22 June 2013

getting closer

bittersweet days of late as i finish up a life-long career. a friend tells me i am milking it, taking too much time to finish up and get out. perhaps he's right - but i like the slow, deliberate pace, the empty spaces, the quiet reflecting, the reminiscing and remembering that goes along with all the sorting and packing. so many years. so many kids. so many memories. oh - and sooo much stuff! but more about that in another post...

17 June 2013

the big O-6.

for months, the little girl's been talking about advancing to the next age on her birthday, the fraction after her present age getting smaller and smaller by day. i've been looking at cards, trying to find a good one, a readable one, but mostly, one that references "6"! by this age, though, it seems both hallmark and america greeting have added a gender piece - the "girl" cards are pink and cursive, with fairies and princesses, while the "boy" cards are bold and blue and emblazoned with fast cars and superheroes. take out the boy reference and this is the best card i can find: the sentiment is long but decodable, the card folds in on top of itself many times, and it references six about seven times! so i doctor the card, covering boy with a trimmed yellow post-it note and writing girl. i know she'll notice, but i hope she won't mind. and i left the accompanying blue envelope in the rack and took a pink one from behind a fairy card.

11 June 2013

alliteration

out my window, in my garden, left-leaning lupines. i thought that sounded hysterical, all those l sounds, and wanted to capture the sight to add to the blog or to instagram. it was even more funny, though, when i downloaded the picture file and realized i took the shot from the wrong side!

06 June 2013

almost the end

a week from tomorrow will be my last day of school. my last last day of school. i've had forty last days now, and there will be no more.

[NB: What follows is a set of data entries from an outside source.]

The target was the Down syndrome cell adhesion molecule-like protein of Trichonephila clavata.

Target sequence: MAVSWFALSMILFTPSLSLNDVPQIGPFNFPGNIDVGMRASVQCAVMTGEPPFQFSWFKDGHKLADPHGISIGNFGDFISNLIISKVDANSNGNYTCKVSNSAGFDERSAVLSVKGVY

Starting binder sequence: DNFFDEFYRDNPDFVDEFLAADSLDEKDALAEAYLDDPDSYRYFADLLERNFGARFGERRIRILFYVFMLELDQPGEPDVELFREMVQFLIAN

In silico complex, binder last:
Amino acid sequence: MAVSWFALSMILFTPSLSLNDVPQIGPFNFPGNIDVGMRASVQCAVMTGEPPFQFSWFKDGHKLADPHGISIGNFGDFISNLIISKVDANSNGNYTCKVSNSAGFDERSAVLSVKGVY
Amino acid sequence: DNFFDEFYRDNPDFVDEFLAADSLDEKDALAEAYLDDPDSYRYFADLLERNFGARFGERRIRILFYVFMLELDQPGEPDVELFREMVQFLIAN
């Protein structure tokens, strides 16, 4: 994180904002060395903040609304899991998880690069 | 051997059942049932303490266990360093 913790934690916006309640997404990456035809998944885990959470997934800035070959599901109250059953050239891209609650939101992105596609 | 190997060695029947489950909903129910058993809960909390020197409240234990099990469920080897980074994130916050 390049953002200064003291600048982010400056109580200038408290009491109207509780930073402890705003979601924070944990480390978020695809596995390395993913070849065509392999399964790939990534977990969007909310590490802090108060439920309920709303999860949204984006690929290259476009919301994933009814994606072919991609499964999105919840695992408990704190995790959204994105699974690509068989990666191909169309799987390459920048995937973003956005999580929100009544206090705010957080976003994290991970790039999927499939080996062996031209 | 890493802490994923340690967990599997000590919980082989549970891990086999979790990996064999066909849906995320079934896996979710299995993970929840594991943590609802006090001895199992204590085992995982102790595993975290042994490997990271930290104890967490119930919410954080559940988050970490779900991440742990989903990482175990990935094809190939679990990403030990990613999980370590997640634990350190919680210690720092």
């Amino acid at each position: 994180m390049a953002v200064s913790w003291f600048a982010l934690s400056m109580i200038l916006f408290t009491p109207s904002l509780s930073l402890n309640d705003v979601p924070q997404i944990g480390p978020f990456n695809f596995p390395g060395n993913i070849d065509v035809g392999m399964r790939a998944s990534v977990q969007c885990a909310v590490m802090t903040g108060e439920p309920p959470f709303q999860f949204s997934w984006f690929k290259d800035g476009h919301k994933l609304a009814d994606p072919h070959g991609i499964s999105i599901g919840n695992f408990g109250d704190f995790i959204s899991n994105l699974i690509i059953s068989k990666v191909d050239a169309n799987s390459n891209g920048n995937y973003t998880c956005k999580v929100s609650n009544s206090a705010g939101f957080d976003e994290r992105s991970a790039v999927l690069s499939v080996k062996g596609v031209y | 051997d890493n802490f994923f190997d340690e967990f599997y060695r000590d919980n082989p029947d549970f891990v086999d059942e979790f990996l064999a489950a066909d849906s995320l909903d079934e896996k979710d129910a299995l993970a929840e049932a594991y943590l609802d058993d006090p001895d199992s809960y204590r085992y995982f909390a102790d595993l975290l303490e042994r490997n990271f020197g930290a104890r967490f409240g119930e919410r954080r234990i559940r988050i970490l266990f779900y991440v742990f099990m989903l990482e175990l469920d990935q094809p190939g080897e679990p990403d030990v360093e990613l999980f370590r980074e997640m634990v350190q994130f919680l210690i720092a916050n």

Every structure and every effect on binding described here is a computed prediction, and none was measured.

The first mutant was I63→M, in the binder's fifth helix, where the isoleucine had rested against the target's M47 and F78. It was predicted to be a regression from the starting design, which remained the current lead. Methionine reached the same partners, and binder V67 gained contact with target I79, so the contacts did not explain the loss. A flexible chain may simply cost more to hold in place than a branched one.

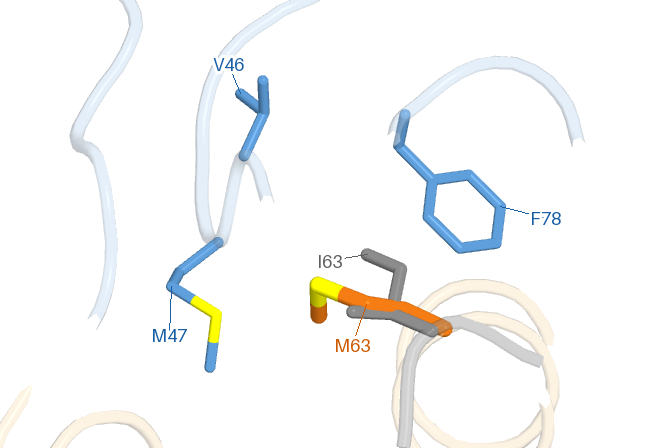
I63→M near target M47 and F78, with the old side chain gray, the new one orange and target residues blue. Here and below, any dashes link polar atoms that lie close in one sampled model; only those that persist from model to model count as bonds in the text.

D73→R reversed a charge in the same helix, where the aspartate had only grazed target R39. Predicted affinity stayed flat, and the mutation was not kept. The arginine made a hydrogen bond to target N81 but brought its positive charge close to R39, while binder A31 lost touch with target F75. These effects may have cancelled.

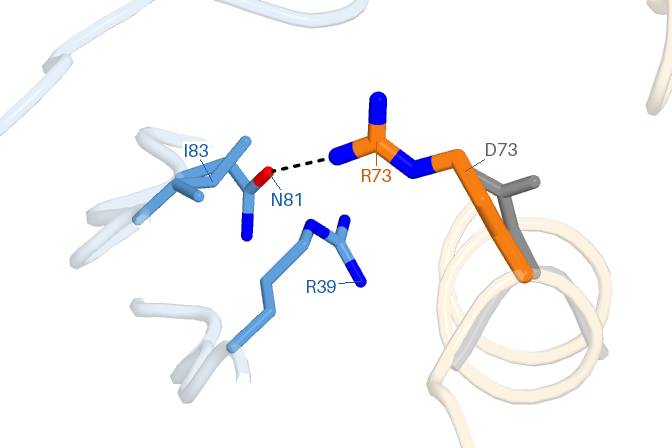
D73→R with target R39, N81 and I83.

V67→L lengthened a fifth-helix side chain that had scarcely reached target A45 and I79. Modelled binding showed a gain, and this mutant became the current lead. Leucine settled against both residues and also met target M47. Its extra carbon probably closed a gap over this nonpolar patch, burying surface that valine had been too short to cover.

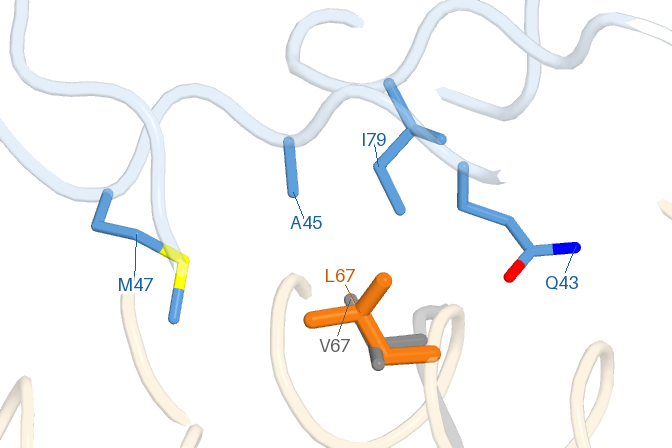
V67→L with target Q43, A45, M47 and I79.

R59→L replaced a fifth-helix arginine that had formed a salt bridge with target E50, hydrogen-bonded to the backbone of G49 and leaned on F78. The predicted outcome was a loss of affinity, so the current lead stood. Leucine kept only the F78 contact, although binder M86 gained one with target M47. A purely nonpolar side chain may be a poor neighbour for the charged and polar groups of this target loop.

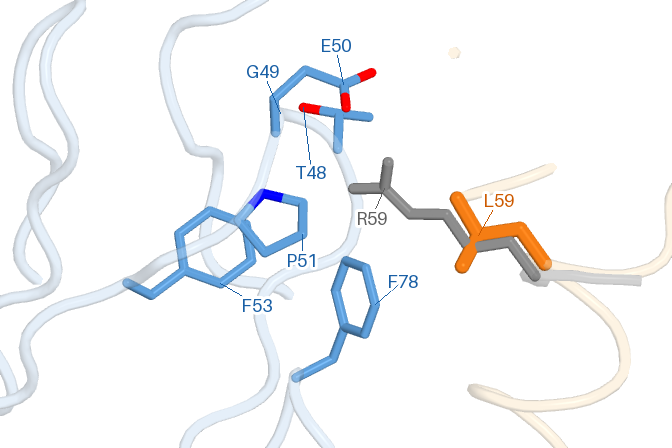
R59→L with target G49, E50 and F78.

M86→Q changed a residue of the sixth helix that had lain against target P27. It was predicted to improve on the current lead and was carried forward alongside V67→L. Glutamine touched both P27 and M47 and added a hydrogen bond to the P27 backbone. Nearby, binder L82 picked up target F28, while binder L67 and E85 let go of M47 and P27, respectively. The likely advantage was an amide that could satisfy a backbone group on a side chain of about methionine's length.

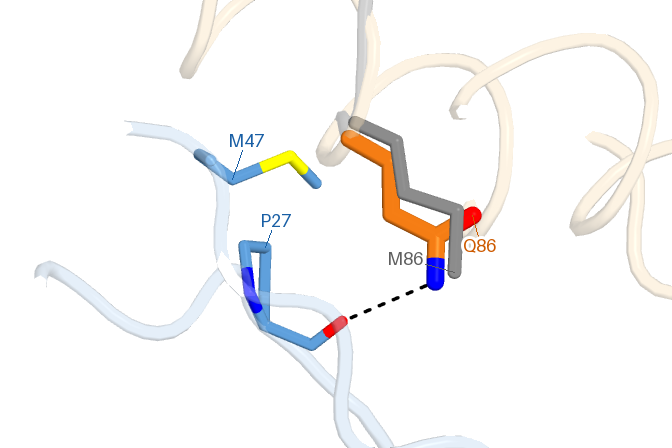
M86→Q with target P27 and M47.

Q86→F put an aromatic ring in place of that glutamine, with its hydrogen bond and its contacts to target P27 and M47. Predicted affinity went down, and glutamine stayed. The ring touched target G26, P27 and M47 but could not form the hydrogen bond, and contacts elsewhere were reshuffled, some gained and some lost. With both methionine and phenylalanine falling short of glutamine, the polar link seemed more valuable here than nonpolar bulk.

some of my students tell me retiring is the same as quitting, and i wonder if, in some respects, they are right. in an odd way, i feel a bit like i'm giving up on my profession - not on kids, just on the the way they're guided through the education process. i have always tried so hard to make learning fascinating, fun and joyous for kids, as it is for me, and i'm just not convinced that's happening any more. sometimes i feel responsible, like i should stick around and try more, try harder. and sometimes i feel like i should just move on and attempt to find a better way. clearly, i have chosen the latter and, at this point, there's no turning back. but i can't help but wonder if i'm doing the right thing.

i have taken a part time position that involves children and books, two elements that are a huge part of my present job. although this position will be very different than what i'm doing now, i am hoping having those two constants will help make my transition easier. 

as i blogged last fall, i am not a fan of change. i've been trying hard to be excited about this next stage of my life, and i hope and trust i eventually will be. but for this next week, i think things might just be a little scary and uncertain. and, most likely, a little bit sad. 

01 June 2013

win-win situation

i love t-ball. it's such a civilized game. everybody plays. everybody's at bat until they hit. everyone runs the bases and comes home. players take turns pitching and catching and everyone has a turn in those positions. the coaches are patient and encouraging. the crowd roots for both teams. there's no score. and when the game is over and it's time to go home, each team gives a cheer to their opponents before players high-five each other.  no better team sport than that!